7) Addiction and support - Hey, we all have our flaws, yes, everyone. Those who suffer from addictions of most kinds should be given a chance to repair their physical and emotional lives as well as their relationships, but you need to stop at the first signs of their addictions damaging you.  It happens all too often and we see the disastrous results all over the internet, television and in our own lives. If the person you love is hurting you in any way by their addiction, cut bate and let them heal. Chances are you are part of the addiction cycle and you’ll have to find your soul-mate out of the other 7 billion or so humans on this planet!
8) Do you want the same things? - I hear it all the time. One person wanted a family complete with baby vampires and tattoos, while the other wanted to go on the road and tour… endlessly. Well folks, you can’t do both. So before you get caught up in all the cool stuff you can do together and no, hanging out in the mall smoking isn’t one of those things, make sure you both get it together. Otherwise, sure, stay friends, but find someone who wants the same things as you, no matter what they are.
9) Money - Yup, you may work, he may not or vice versa. One may spend money on everything and anything while the other might understand that you do need to pay the rent. If One or the others money skills aren’t up to snuff, work on it, or scram. The arguments will be just around the corner and there is nothing romantic about paying for meals, concerts, clothes and everything else, all the time. It’s cool, we’re in a post modern society, but both people have to share the responsibility whether you believe in the money culture or not. It is the necessary evil.

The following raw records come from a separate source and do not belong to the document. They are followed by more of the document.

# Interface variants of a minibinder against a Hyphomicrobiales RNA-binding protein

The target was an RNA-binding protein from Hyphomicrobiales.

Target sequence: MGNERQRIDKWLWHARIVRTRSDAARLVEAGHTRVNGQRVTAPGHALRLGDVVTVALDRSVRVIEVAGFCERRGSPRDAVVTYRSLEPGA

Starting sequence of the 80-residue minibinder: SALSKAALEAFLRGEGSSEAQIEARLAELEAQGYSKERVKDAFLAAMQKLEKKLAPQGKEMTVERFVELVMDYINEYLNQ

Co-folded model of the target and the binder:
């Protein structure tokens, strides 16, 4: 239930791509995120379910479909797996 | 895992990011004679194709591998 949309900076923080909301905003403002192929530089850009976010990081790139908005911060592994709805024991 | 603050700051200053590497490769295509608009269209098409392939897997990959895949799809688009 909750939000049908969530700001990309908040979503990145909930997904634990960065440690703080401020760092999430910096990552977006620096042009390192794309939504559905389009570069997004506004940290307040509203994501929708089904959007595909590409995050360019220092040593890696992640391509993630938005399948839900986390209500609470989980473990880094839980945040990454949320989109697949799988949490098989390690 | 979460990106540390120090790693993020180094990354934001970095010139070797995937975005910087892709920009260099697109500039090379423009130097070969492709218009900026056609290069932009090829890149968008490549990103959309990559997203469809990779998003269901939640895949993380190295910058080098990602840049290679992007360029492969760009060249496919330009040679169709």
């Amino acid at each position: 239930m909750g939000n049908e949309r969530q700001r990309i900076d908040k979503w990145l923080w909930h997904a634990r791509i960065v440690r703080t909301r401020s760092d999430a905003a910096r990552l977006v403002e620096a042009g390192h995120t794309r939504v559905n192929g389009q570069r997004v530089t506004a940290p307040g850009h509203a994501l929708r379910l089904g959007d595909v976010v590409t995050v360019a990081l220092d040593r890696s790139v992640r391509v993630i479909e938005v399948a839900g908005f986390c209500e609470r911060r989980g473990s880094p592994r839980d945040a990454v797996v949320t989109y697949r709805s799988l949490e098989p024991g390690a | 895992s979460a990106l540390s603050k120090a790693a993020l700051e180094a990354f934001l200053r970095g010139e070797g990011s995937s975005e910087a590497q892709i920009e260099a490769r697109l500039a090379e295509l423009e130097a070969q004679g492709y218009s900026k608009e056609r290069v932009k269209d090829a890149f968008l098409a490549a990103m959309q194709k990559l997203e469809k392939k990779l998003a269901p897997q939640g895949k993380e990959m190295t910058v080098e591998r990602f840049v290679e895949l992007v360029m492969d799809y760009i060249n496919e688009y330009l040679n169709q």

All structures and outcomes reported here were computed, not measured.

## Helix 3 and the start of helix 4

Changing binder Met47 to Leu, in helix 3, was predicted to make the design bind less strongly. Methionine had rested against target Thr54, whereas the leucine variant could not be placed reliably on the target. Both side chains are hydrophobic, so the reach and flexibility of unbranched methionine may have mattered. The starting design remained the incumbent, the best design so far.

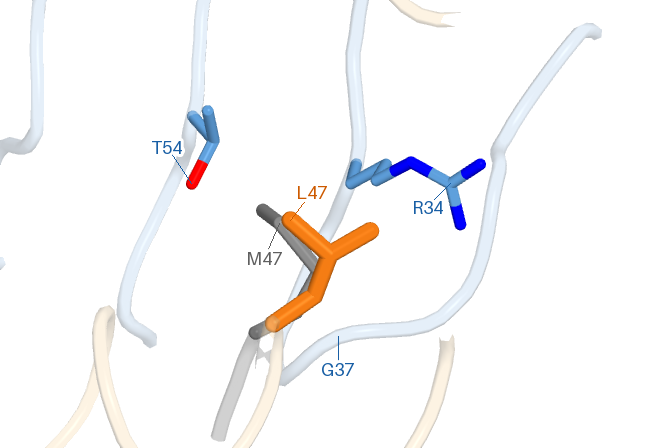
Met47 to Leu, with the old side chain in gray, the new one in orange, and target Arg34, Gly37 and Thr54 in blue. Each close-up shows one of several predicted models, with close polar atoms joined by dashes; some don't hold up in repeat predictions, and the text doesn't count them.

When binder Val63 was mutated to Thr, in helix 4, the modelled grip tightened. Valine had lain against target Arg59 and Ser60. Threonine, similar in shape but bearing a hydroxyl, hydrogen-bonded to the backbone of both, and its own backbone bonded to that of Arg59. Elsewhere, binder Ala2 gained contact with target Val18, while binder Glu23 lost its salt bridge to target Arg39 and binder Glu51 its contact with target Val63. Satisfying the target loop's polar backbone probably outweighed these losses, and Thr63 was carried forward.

10) Sarcastic, obnoxious and being late (SOB)- I equate this with a couple of other character qualities, but find it is all pervasive in our celebrity worship culture with our idols spewing insults and vitriol like candy. ‘Course, you would think anyone who has a partner, spouse or lover that behaves this way would get it, but unfortunately so many people don’t and suffer the consequences which could be simply being embarrassed at a concert or friends house, to being a victim of physical abuse or worse. Look this kind of behavior is always an indication of how that person feels about themselves and they let it out on others, even if you are supposed to be the love of their life. If they don’t cut it out, then move on. You must have more respect, self-esteem and consideration for yourself, especially if it is supposed to be a romantic moment and you find yourself crying.

Whether we love Pendulum or Frank Sinatra, we can agree on what is romantic

That’s if for my preaching. It may sound like I’m talking to my teenage daughters, but it applies to 60 year olds who are married for 35 years in abusive relationships too. Get out! You’ll find someone who wants to give you all the romance you deserve and you do deserve it. So whether it is a jazz café, mosh pit, hookah lounge, electro-party or some other event that isn’t a traditional romantic theme, it doesn’t matter. The 10 characteristics and attitudes above are essential whether you like Pendulum, White Snake or Frank Sinatra. If you have someone with those 10 qualities (or lack of some of those issues) then you will find romance wherever you go and you’ll be mutually supportive and interested in each other for years to come.